* Task statement:
Will you return, word for word, only the lines from the top of the data below down to and including the one with "Co-folded model of"?

* Records for the task:
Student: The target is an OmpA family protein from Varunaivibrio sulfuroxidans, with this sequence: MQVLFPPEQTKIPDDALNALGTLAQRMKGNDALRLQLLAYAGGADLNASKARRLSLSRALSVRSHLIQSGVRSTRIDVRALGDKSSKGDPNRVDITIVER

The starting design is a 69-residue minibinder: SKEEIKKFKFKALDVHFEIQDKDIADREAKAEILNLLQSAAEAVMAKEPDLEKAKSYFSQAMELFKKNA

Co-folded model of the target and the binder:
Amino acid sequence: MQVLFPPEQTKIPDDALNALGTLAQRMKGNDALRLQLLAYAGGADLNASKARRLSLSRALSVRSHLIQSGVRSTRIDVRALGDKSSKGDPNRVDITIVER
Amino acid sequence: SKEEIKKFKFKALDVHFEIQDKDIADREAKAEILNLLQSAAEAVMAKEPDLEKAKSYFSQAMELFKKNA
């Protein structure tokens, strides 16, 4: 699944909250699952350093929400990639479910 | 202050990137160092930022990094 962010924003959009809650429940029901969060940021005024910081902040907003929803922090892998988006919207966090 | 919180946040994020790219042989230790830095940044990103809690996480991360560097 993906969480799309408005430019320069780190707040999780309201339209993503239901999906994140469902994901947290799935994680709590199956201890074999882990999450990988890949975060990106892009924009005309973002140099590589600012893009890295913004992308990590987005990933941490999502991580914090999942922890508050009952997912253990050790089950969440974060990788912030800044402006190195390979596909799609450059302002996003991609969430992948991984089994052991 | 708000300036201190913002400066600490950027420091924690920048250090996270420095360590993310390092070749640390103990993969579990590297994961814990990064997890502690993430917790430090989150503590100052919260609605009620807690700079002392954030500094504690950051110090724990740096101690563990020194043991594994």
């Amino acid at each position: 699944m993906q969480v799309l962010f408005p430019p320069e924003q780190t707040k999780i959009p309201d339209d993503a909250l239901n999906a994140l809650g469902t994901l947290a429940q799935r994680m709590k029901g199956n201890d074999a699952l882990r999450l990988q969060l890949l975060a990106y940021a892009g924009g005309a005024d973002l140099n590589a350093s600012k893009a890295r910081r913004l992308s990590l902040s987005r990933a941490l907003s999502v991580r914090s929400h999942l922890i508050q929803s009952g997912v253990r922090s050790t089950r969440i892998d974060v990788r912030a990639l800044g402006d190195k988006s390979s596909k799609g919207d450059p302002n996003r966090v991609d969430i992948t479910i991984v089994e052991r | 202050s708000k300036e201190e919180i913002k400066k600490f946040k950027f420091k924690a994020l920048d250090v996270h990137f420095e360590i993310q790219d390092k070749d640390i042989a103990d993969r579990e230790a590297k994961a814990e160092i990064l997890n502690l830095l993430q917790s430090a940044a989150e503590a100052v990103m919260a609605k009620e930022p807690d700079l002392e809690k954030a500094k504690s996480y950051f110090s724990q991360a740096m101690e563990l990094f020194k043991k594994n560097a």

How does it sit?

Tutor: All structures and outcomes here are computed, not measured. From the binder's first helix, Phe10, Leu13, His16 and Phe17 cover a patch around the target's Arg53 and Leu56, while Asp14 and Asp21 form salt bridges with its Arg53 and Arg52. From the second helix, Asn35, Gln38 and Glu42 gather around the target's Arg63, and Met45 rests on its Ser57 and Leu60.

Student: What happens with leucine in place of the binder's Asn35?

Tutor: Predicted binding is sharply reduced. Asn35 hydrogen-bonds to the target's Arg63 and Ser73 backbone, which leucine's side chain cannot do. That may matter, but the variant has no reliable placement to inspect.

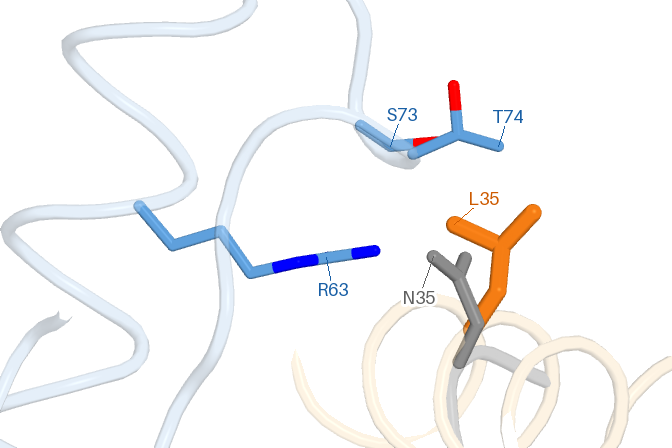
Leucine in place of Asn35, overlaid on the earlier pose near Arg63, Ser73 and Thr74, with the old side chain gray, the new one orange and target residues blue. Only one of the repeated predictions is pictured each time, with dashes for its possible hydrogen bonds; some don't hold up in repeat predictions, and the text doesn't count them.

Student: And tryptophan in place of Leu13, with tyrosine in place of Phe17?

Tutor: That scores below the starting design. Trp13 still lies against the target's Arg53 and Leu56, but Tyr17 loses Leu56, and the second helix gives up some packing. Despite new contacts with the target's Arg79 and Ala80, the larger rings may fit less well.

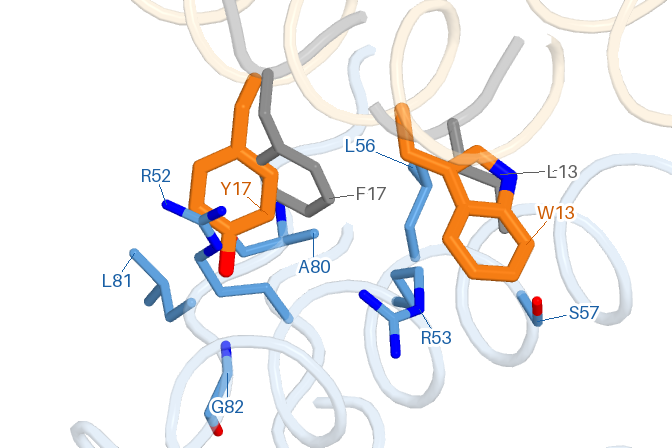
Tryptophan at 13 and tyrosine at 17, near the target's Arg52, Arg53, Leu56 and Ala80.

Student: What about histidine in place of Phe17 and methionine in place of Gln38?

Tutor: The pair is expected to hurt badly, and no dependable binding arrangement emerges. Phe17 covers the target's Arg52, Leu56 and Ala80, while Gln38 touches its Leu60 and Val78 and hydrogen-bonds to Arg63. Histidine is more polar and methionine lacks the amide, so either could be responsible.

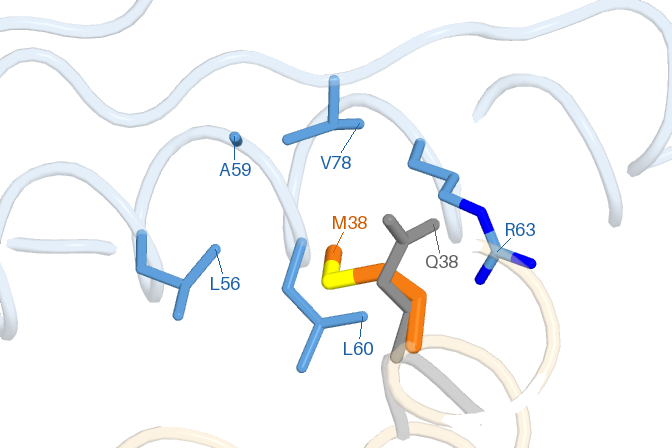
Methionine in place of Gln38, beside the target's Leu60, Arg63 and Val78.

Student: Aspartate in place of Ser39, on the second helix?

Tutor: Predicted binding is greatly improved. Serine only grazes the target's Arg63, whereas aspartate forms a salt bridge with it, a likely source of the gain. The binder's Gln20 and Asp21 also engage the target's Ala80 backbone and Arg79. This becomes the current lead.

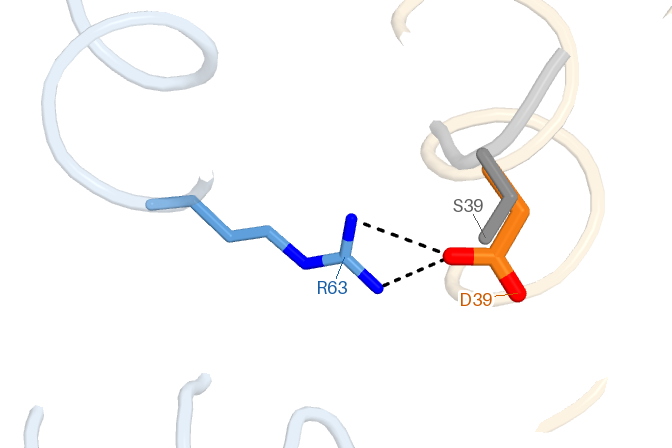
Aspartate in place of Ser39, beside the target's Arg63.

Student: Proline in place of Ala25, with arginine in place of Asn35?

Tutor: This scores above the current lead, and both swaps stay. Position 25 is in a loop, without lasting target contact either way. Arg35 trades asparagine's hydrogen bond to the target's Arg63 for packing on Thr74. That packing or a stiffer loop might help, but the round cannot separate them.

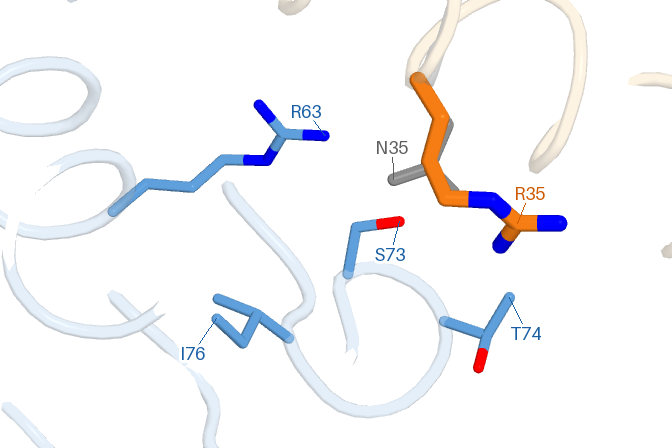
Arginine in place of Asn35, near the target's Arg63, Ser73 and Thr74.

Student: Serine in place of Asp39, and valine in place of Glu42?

* Output for this task:
Student: The target is an OmpA family protein from Varunaivibrio sulfuroxidans, with this sequence: MQVLFPPEQTKIPDDALNALGTLAQRMKGNDALRLQLLAYAGGADLNASKARRLSLSRALSVRSHLIQSGVRSTRIDVRALGDKSSKGDPNRVDITIVER

The starting design is a 69-residue minibinder: SKEEIKKFKFKALDVHFEIQDKDIADREAKAEILNLLQSAAEAVMAKEPDLEKAKSYFSQAMELFKKNA

Co-folded model of the target and the binder:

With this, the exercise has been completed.